Raju’s plan lost its plot due to the 2008 financial crisis. The global financial crisis of the US had an effect all around the globe. The real estate sector which was booming suddenly collapsed. There were no buyers and the sellers were forced to decrease their land prices. This recession crashed Raju’s dream to sell the property at higher prices and cover up the fake figures of Satyam Computers. But he didn’t stop there. He had another plan to cover up all the mess, without the world even getting a hint of it.
The Plan B
Ramalinga Raju knew that he has to cover up the fake financials which he has issued out for so many years. The plan B was that Satyam Computers will buy 100% and 51% stake of Maytas Infrastructure and Maytas Properties. This money which will be invested by Satyam Computers will go to Maytas’ promoters. And, who were Maytas promoters? Ramalinga Raju himself and his other family members. This deal would show that the difference in amount between the actual figures and fake figures is used to buy the two Maytas firms. But in reality, no cash transaction would take place. Another soundproof plan!
On 16th December 2008, the board directors of the company gave the green light to go through the two deals. Remember that promoters had only 5% stake left in the Satyam Computers? Thus, it was pivotal for Raju to get approval from institutional investors, who had a significant stake in the company, before making any acquisitions.

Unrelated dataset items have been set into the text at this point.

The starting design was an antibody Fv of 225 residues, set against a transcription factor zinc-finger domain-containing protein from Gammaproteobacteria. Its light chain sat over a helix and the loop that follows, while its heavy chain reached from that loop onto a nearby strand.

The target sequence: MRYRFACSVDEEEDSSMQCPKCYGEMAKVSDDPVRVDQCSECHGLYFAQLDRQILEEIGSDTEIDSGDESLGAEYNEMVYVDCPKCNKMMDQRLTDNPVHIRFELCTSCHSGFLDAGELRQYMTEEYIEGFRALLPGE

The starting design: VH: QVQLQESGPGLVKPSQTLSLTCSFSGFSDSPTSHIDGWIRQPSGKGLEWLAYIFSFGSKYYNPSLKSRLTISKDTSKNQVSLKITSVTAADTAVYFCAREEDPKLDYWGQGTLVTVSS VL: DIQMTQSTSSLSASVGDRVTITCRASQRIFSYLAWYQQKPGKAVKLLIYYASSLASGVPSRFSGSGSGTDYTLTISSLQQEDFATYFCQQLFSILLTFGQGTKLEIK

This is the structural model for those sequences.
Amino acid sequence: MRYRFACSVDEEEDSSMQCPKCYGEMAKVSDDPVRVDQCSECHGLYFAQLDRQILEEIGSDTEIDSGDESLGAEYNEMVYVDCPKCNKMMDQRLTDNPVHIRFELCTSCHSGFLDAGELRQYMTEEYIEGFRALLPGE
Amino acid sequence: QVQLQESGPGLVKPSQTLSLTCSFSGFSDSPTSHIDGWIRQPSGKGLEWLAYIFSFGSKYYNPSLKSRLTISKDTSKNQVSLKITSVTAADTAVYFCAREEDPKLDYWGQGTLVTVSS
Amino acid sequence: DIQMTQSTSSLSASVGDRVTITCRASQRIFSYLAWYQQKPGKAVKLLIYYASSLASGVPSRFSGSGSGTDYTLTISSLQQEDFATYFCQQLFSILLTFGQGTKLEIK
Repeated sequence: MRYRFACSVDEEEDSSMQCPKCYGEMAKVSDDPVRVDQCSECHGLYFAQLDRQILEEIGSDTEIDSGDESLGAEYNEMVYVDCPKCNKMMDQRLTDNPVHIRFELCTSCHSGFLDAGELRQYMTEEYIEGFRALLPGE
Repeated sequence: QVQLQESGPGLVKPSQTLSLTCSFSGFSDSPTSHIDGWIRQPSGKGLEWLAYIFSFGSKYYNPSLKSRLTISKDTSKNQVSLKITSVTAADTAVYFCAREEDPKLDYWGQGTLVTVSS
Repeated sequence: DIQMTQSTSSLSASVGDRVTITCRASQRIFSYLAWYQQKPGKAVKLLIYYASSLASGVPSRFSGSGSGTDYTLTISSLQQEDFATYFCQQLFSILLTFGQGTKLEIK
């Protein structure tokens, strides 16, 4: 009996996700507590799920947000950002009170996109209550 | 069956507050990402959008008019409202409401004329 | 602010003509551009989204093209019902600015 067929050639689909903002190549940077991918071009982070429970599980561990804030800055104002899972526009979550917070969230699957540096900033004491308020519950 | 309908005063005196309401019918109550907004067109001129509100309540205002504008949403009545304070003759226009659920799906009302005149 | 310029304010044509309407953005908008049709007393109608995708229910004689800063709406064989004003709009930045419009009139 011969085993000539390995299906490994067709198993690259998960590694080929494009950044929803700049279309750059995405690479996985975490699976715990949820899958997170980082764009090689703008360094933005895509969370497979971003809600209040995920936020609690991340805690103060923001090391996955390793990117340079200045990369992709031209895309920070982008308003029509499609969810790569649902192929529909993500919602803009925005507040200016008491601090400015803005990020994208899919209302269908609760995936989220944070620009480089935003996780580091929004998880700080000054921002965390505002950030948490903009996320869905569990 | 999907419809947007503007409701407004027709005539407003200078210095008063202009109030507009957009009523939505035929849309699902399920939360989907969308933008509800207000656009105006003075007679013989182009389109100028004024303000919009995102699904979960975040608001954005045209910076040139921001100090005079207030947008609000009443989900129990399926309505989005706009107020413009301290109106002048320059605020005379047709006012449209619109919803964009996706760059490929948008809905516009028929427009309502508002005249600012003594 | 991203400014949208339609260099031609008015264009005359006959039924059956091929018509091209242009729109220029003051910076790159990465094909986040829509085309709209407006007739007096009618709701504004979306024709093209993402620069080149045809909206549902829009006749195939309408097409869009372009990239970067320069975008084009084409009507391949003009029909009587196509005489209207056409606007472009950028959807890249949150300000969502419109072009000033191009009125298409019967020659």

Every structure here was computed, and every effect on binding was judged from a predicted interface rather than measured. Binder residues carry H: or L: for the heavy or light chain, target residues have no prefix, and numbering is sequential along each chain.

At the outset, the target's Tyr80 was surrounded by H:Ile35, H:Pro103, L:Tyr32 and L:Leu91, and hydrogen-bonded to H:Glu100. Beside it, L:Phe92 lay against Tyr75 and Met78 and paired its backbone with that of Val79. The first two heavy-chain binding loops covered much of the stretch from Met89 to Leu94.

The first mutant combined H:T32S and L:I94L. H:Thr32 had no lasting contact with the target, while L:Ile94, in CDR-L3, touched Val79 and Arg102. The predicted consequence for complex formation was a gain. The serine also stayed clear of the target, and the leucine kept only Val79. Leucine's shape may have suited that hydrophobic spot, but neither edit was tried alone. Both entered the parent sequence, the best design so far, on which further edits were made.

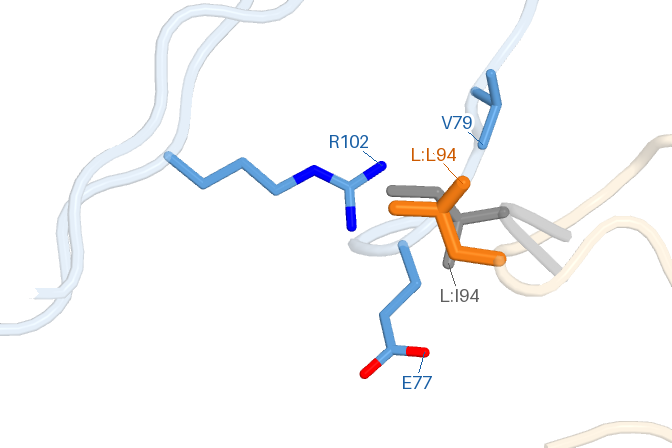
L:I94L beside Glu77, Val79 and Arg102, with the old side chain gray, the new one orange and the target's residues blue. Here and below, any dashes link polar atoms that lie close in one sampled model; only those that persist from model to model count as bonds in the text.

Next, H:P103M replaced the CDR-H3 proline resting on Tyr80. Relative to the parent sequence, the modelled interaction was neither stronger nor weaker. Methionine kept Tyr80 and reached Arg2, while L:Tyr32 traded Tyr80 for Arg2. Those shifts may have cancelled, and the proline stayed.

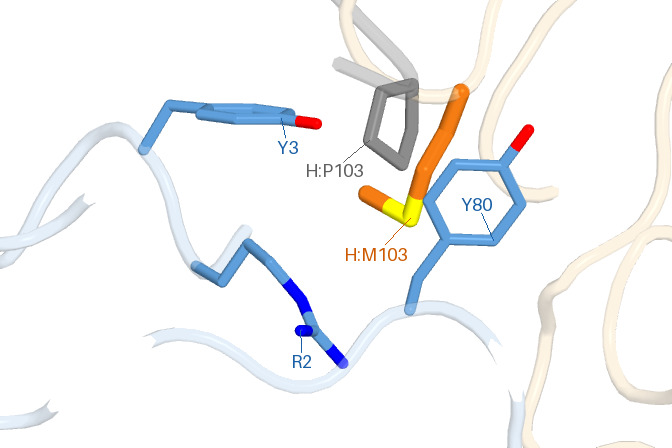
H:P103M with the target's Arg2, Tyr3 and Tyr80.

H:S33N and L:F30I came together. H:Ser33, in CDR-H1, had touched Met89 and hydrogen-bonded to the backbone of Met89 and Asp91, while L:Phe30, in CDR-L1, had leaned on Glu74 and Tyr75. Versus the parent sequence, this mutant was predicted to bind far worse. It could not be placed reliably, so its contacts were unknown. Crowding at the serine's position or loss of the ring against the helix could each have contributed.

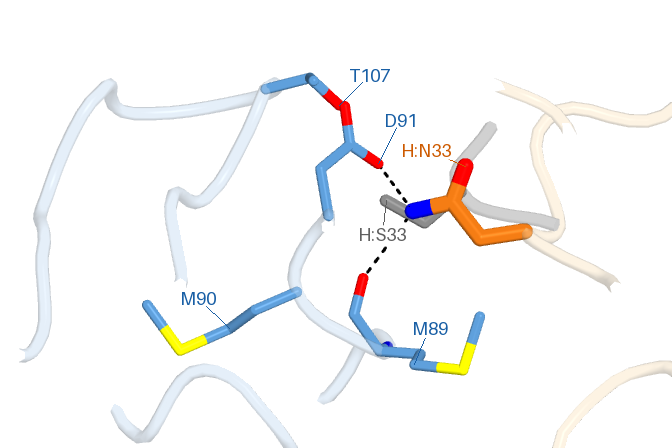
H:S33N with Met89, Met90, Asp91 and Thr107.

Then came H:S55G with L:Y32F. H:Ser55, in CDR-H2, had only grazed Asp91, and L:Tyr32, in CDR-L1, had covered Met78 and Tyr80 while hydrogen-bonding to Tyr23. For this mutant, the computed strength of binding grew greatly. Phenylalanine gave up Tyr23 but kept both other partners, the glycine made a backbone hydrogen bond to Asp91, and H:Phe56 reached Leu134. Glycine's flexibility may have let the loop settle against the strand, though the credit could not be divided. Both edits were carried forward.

To Raju’s dismay, institutional investors were not in favour of this deal. When this news broke out, the share price of the company started falling quickly. One of the investors in the US even filed a lawsuit against Satyam Computers. The share prices of the company nose-dived at both Indian and the US exchange. Under the humongous pressure, the company was forced to cancel the acquisition of both the Maytas companies.
The Ultimate Confession and Aftermath
After seeing the failure of both of his plans, on 7th January 2009, he confessed about all his wrongdoings in front of the exchanges and SEBI. He disclosed the Rs 7,000-crore accounting fraud in the company’s financial statements about cash which never existed. Multiple government bodies were put to investigate everything about this scam. Several fingers were raised on the role of independent directors and Satyam’s auditors. Investors questioned how the auditors failed to do their job for so many years. PricewaterhouseCoopers (PwC) was Satyam’s auditor for all these years. It was later found that Satyam Computers were used to pay a lot more fees to PwC as compared to what other IT companies used to pay.
After two days of confession, Ramalinga Raju and his brother were arrested. The same day, the Central Government disbanded Satyam board and appointed its own 10 directors. Satyam Computers had become a big brand by that time with a huge number of employees. To save the company from dying, the government sold the company’s majority of the stakes to Tech Mahindra. The entity was later called as Mahindra Satyam. Later, this entity got merged with Tech Mahindra. On 10th April 2015, Ramalinga Raju, his brother and few other accused were imprisoned for 7 years.
That is all about the Satyam scandal. One simple learning opportunity for all the investors from this case is to always research on why the promoters of a company are selling their shares.